**DIRECTIONS:** Give again, exactly, every line of the entries below from the one that has "In the binder's" to the last.

━━ EXERCISE INPUTS ━━

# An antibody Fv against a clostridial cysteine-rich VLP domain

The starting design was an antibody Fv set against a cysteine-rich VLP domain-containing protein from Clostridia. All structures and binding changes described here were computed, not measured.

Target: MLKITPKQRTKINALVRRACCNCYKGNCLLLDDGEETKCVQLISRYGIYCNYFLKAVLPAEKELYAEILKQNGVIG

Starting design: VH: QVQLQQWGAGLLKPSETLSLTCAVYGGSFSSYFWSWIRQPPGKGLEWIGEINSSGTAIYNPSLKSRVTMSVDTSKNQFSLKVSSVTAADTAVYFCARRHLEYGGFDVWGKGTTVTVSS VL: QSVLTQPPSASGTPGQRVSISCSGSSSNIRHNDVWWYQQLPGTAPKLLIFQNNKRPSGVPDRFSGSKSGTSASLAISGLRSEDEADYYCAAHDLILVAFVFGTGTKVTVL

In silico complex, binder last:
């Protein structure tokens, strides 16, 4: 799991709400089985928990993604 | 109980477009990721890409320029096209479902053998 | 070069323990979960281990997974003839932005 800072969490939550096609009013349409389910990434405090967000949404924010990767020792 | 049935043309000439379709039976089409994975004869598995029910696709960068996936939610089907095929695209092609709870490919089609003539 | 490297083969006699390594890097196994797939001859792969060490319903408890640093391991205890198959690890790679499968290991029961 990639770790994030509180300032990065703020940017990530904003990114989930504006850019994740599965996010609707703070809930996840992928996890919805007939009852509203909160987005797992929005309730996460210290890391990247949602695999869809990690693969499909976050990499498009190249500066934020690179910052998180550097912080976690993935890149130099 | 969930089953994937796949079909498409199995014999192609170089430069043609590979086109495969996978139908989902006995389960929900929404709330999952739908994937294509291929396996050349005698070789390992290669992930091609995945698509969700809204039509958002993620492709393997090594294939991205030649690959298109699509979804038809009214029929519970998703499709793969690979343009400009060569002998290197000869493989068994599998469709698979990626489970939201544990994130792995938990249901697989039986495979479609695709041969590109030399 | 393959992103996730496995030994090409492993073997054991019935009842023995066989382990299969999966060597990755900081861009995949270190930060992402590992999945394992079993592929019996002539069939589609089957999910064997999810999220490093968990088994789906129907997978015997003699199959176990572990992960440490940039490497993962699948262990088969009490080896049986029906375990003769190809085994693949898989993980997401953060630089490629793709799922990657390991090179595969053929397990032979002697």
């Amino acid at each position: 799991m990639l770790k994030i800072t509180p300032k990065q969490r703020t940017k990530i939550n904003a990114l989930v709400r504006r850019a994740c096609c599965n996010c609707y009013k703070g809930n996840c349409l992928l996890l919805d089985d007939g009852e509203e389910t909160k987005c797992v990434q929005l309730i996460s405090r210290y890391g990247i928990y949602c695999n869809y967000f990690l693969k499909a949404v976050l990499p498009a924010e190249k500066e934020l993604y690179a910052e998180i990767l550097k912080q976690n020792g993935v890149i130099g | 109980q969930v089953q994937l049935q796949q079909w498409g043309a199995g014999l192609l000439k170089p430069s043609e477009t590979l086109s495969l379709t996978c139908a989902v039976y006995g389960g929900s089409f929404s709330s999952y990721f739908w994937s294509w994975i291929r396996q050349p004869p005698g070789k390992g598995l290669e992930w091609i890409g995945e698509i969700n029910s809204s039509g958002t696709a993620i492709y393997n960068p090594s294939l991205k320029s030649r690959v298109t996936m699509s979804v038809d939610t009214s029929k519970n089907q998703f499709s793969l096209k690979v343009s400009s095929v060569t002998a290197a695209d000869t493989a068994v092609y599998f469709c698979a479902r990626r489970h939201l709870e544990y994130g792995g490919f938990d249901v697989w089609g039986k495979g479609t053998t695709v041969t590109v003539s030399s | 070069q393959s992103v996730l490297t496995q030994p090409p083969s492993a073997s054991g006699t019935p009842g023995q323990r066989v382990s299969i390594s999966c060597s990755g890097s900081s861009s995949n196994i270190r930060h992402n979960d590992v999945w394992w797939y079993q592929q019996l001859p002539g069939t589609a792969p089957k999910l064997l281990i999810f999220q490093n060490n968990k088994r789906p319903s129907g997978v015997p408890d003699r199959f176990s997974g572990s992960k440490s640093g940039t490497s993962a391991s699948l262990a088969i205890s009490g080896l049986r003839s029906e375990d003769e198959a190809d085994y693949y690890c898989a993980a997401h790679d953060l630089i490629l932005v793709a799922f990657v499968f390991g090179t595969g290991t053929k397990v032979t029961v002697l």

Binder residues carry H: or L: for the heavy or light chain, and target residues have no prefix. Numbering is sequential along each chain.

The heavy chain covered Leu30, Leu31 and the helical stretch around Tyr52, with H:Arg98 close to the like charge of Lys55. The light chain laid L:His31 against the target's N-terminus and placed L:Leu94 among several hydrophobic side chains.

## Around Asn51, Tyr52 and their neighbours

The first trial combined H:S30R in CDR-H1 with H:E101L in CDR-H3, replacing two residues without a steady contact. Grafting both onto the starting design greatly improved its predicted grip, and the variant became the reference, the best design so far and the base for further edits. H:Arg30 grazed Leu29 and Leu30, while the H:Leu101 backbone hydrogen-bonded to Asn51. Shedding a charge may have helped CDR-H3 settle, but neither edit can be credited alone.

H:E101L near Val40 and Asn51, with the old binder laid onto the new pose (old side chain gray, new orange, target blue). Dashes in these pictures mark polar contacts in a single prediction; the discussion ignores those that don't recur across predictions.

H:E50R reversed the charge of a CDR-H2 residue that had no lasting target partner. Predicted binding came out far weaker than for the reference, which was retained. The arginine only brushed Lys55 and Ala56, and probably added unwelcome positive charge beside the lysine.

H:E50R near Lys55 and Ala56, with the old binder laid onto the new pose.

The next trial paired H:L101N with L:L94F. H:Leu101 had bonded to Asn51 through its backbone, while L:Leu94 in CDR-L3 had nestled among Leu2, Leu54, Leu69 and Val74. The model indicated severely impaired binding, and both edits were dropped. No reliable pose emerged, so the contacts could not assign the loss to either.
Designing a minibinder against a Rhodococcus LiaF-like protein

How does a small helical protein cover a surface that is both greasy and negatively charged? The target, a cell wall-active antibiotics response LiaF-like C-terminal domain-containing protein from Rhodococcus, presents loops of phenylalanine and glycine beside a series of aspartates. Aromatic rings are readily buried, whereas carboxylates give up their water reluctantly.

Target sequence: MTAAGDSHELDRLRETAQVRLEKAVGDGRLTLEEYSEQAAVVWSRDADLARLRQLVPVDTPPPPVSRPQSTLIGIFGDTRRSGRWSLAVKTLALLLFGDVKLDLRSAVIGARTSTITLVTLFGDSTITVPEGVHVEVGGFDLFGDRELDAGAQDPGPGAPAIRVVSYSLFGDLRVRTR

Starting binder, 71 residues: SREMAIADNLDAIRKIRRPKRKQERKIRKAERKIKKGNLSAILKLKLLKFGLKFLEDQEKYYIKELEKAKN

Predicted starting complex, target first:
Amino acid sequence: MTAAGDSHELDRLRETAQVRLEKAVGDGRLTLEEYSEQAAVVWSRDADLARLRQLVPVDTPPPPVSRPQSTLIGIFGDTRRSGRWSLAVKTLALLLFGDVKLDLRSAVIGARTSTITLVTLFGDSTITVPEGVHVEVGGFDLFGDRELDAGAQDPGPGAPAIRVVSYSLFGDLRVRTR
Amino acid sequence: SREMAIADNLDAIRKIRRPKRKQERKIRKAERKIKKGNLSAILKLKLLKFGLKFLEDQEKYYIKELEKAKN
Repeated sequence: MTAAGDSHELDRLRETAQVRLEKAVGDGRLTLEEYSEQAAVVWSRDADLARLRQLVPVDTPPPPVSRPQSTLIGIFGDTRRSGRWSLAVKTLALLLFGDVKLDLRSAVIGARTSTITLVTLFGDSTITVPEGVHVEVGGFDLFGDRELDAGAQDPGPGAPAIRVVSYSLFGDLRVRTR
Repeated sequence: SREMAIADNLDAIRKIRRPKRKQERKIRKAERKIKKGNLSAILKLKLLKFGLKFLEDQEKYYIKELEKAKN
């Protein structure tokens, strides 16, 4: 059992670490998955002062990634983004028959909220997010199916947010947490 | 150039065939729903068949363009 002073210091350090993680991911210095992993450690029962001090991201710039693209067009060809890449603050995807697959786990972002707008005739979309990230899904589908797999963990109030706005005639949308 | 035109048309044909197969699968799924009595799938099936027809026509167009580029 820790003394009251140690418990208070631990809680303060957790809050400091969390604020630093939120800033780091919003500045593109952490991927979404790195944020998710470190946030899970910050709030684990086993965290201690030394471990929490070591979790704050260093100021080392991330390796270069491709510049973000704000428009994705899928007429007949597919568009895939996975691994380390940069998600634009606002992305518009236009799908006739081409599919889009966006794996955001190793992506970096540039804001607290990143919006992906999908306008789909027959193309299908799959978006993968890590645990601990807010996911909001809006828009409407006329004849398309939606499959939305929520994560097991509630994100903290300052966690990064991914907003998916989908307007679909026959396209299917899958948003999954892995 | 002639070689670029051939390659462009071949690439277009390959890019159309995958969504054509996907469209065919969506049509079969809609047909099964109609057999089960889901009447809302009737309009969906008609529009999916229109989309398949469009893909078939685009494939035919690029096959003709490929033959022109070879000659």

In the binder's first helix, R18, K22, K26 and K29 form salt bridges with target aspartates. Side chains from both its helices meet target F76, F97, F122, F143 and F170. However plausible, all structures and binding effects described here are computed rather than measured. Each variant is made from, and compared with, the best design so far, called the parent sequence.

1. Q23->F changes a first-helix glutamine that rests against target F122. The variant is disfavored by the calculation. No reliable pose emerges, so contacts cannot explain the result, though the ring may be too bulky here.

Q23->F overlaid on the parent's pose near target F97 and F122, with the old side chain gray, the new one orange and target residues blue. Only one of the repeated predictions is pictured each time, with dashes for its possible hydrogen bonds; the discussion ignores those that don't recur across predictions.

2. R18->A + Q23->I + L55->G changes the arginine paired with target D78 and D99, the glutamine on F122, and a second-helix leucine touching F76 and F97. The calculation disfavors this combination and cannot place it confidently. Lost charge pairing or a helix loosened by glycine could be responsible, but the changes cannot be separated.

━━━

**OUTPUT FOR THIS EXERCISE:**
In the binder's first helix, R18, K22, K26 and K29 form salt bridges with target aspartates. Side chains from both its helices meet target F76, F97, F122, F143 and F170. However plausible, all structures and binding effects described here are computed rather than measured. Each variant is made from, and compared with, the best design so far, called the parent sequence.

1. Q23->F changes a first-helix glutamine that rests against target F122. The variant is disfavored by the calculation. No reliable pose emerges, so contacts cannot explain the result, though the ring may be too bulky here.

Q23->F overlaid on the parent's pose near target F97 and F122, with the old side chain gray, the new one orange and target residues blue. Only one of the repeated predictions is pictured each time, with dashes for its possible hydrogen bonds; the discussion ignores those that don't recur across predictions.

2. R18->A + Q23->I + L55->G changes the arginine paired with target D78 and D99, the glutamine on F122, and a second-helix leucine touching F76 and F97. The calculation disfavors this combination and cannot place it confidently. Lost charge pairing or a helix loosened by glycine could be responsible, but the changes cannot be separated.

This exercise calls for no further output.